[Records from a data source]
● ● ● ● ● ● ●

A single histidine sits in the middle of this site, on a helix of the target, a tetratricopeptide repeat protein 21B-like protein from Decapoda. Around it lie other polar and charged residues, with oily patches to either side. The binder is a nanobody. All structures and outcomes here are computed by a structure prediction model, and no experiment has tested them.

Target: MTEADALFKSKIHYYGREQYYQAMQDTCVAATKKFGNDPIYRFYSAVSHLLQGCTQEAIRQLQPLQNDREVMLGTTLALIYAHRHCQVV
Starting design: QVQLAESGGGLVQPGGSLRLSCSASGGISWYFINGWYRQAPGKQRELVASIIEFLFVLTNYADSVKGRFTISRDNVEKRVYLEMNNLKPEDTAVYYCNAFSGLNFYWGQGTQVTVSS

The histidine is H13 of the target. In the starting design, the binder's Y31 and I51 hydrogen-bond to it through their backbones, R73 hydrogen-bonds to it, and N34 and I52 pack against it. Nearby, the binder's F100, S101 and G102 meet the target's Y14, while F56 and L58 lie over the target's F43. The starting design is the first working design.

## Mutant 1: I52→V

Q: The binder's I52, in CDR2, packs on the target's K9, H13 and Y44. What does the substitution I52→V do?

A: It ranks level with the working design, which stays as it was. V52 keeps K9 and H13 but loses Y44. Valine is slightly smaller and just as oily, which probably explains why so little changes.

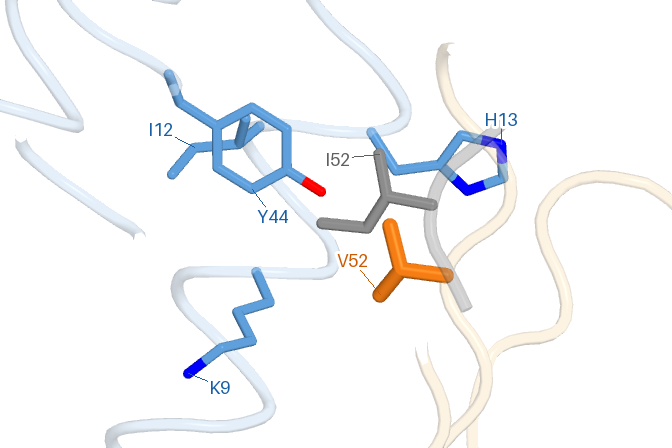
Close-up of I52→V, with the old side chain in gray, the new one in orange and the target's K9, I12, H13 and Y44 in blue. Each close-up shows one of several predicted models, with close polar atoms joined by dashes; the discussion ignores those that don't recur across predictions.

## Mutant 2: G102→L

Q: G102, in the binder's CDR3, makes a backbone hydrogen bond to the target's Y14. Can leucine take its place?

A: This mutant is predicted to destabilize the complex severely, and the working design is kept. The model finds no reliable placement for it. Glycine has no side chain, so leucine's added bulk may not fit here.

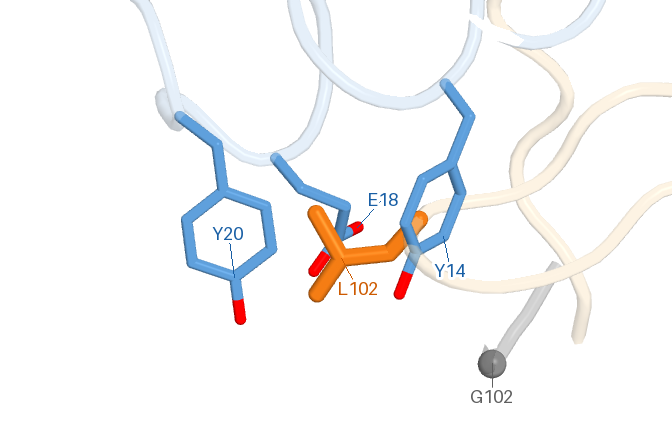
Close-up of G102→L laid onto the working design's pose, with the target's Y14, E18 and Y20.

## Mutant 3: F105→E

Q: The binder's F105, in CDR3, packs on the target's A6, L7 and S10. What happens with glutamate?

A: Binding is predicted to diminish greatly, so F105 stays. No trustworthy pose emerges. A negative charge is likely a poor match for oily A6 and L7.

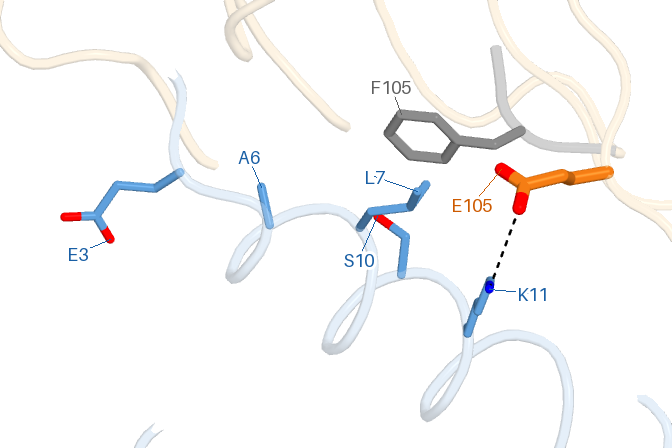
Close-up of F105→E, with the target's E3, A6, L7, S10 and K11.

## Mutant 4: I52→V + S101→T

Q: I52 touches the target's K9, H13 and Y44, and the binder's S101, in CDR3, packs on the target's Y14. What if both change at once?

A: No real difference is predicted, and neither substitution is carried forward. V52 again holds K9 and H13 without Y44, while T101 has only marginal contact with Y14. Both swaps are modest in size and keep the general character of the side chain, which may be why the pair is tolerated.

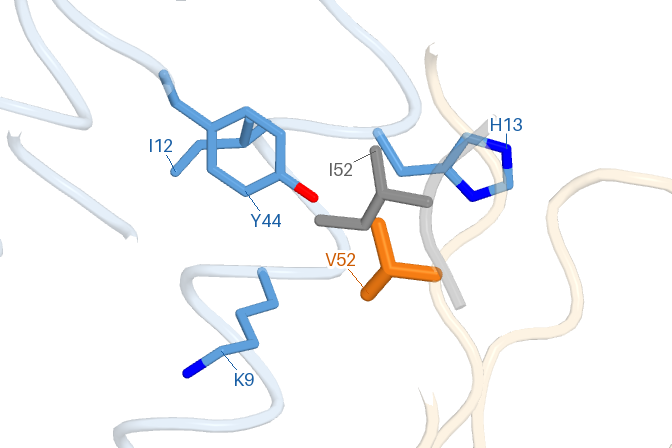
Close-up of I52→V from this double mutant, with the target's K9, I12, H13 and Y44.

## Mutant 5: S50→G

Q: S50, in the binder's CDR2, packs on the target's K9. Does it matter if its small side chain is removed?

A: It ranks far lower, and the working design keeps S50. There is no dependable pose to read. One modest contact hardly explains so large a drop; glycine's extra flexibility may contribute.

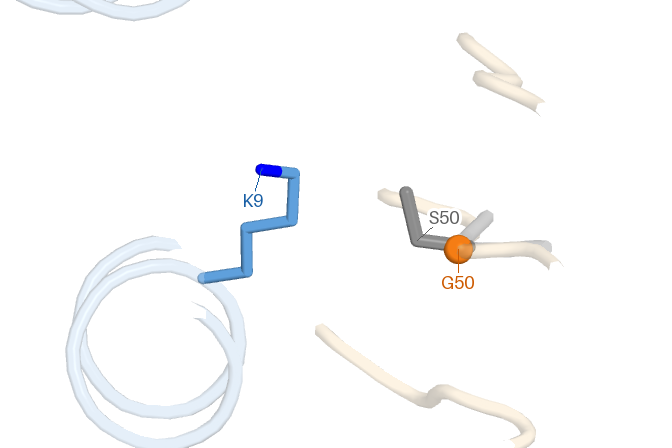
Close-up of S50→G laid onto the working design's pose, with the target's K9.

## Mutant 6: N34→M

● ● ● ● ● ● ●

## ASSIGNMENT
Would you set down only the lines above from the line with "A: No real difference" to the line with "Q: S50, in the", both included, exactly as they stand and without the pictures?

## COMPLETED EXERCISE
A: No real difference is predicted, and neither substitution is carried forward. V52 again holds K9 and H13 without Y44, while T101 has only marginal contact with Y14. Both swaps are modest in size and keep the general character of the side chain, which may be why the pair is tolerated.

Close-up of I52→V from this double mutant, with the target's K9, I12, H13 and Y44.

## Mutant 5: S50→G

Q: S50, in the binder's CDR2, packs on the target's K9. Does it matter if its small side chain is removed?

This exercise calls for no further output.